明日できること今日はせず
人形作家・写真家 石塚公昭の身辺雑記
 



酒場にはなかなか家に帰ろうとしない男達であふれている。それには様々な理由があろうが、仕事の同僚はいないし、家庭内の二等兵物語に同情、共感してくれる人はいくらでもいる。様々な人の心情に触れる機会の多い酒場は、実に興味深い場所であるが、ここ数日某氏の様子がなんとなくヘンである。ただでさえ多い酒量が2割増の感じである。ちょっとした表情の変化に気がつかないようでは、私のような仕事はやっていけない。聞くと、立場上私には理解できない話であったが、こういう場合は、こう対処するだけのことである、と二日にわたって繰り返し聞かされた。よほど一人で脳内シュミレーションを重ねた様子が伺えるが、本人がこうすれば良い話で、どうということはない、というのだから、はたから見ると動揺しているように見えても、そんなことは口に出していってはならない。
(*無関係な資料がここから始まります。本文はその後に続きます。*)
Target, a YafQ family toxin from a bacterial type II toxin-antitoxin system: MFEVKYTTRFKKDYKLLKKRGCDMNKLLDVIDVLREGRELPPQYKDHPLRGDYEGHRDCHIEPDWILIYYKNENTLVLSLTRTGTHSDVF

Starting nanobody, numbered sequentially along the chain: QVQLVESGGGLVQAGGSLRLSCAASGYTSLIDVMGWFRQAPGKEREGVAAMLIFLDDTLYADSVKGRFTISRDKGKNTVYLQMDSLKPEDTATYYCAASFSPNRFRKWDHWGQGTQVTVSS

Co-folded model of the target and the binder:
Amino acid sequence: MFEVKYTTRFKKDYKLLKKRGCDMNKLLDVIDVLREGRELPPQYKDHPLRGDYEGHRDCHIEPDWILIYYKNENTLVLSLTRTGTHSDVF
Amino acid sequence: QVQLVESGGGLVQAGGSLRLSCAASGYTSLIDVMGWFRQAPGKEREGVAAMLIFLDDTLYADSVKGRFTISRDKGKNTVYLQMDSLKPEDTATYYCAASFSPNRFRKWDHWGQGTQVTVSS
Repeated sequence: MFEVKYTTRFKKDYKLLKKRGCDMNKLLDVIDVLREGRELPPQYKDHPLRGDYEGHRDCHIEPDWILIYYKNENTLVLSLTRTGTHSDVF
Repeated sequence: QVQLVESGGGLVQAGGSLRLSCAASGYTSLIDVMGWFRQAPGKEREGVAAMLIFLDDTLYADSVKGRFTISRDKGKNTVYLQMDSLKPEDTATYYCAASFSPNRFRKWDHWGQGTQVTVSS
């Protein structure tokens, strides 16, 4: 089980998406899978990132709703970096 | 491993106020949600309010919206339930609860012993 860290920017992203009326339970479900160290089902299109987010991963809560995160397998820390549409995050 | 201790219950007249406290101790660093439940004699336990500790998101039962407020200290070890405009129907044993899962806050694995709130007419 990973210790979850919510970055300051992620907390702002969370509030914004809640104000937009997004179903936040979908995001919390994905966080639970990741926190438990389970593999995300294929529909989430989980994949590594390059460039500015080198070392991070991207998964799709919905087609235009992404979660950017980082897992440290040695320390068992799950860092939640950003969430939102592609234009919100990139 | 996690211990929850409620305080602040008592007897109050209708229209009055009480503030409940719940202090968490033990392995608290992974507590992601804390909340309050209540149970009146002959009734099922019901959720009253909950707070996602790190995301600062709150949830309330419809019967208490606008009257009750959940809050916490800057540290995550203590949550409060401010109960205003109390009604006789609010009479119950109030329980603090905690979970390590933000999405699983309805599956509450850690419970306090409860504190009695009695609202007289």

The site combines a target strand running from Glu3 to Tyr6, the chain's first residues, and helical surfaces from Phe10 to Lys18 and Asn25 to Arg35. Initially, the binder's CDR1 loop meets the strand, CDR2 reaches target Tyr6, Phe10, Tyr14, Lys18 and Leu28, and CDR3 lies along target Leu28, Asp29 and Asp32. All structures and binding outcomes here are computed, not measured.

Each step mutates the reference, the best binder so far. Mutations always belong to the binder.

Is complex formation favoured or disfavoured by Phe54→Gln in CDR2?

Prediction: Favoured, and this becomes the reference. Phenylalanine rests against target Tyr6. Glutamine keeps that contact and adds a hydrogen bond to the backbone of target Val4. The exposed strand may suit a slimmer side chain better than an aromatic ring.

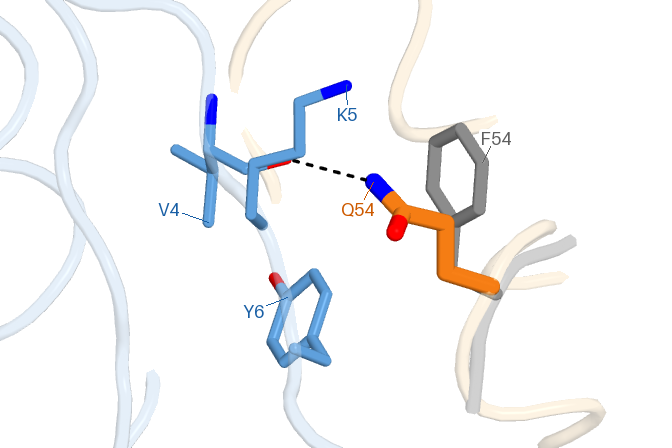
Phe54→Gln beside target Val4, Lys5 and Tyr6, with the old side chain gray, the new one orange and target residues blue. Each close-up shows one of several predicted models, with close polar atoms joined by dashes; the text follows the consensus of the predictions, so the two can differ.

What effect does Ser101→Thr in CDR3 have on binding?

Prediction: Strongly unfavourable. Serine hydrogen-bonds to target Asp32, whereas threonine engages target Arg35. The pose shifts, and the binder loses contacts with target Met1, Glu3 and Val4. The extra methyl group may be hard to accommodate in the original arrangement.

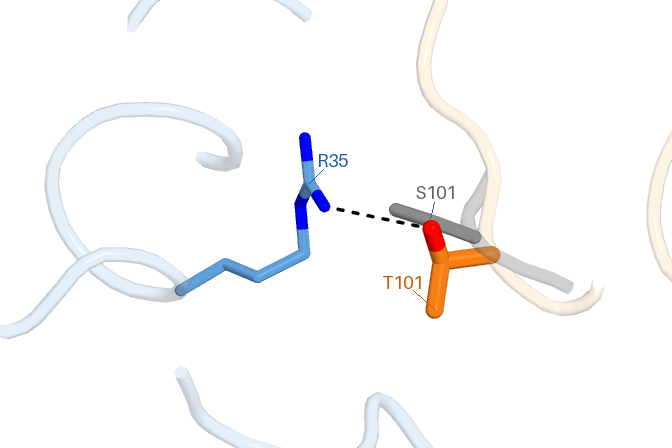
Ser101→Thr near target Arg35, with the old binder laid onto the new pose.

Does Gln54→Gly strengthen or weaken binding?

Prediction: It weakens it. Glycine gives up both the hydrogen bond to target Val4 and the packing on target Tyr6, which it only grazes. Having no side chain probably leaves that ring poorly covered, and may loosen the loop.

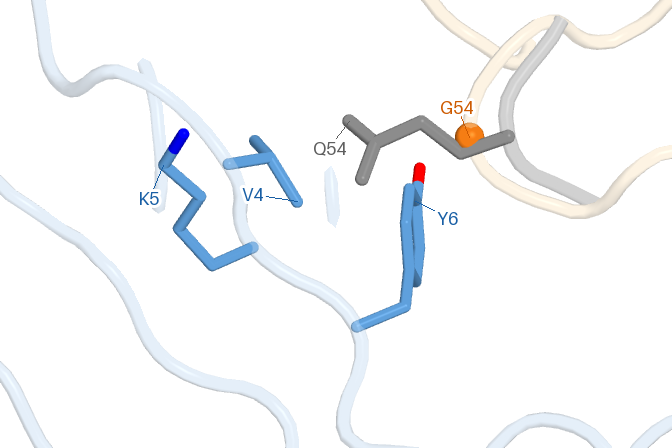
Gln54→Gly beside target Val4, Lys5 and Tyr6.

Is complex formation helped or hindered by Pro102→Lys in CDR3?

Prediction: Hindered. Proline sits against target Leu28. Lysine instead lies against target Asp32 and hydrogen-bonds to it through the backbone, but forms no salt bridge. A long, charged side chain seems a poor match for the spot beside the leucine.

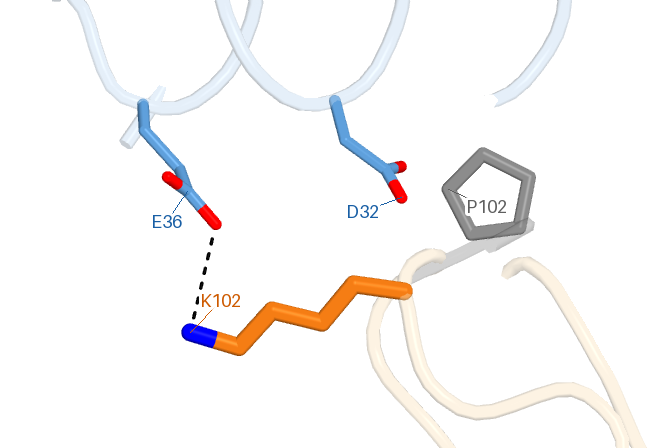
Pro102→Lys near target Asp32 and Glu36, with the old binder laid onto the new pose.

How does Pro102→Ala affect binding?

見れば判る事を口にするのは野暮というものであろう。立場違えど男同士。ここは一つ成る程、それはそれは、とうなずい訊いているのが良さそうである。もともと私は相づちのタイミングが良すぎて、どうしても聞き役に回ることが多いのである。 日々酒場で様々な顔を眺めるうちに、あげくに今年はついに顔なじみに作品の中に登場いただき、書籍として印刷されることとなった。作品といえばある意味、子供のような物であるが、リアルな子供と違って「お父様お話があるので日曜日にお時間いただけますか?」といって彼氏を連れてくるような厄介なことはなく、そのせいで酒量が2割増えることもない。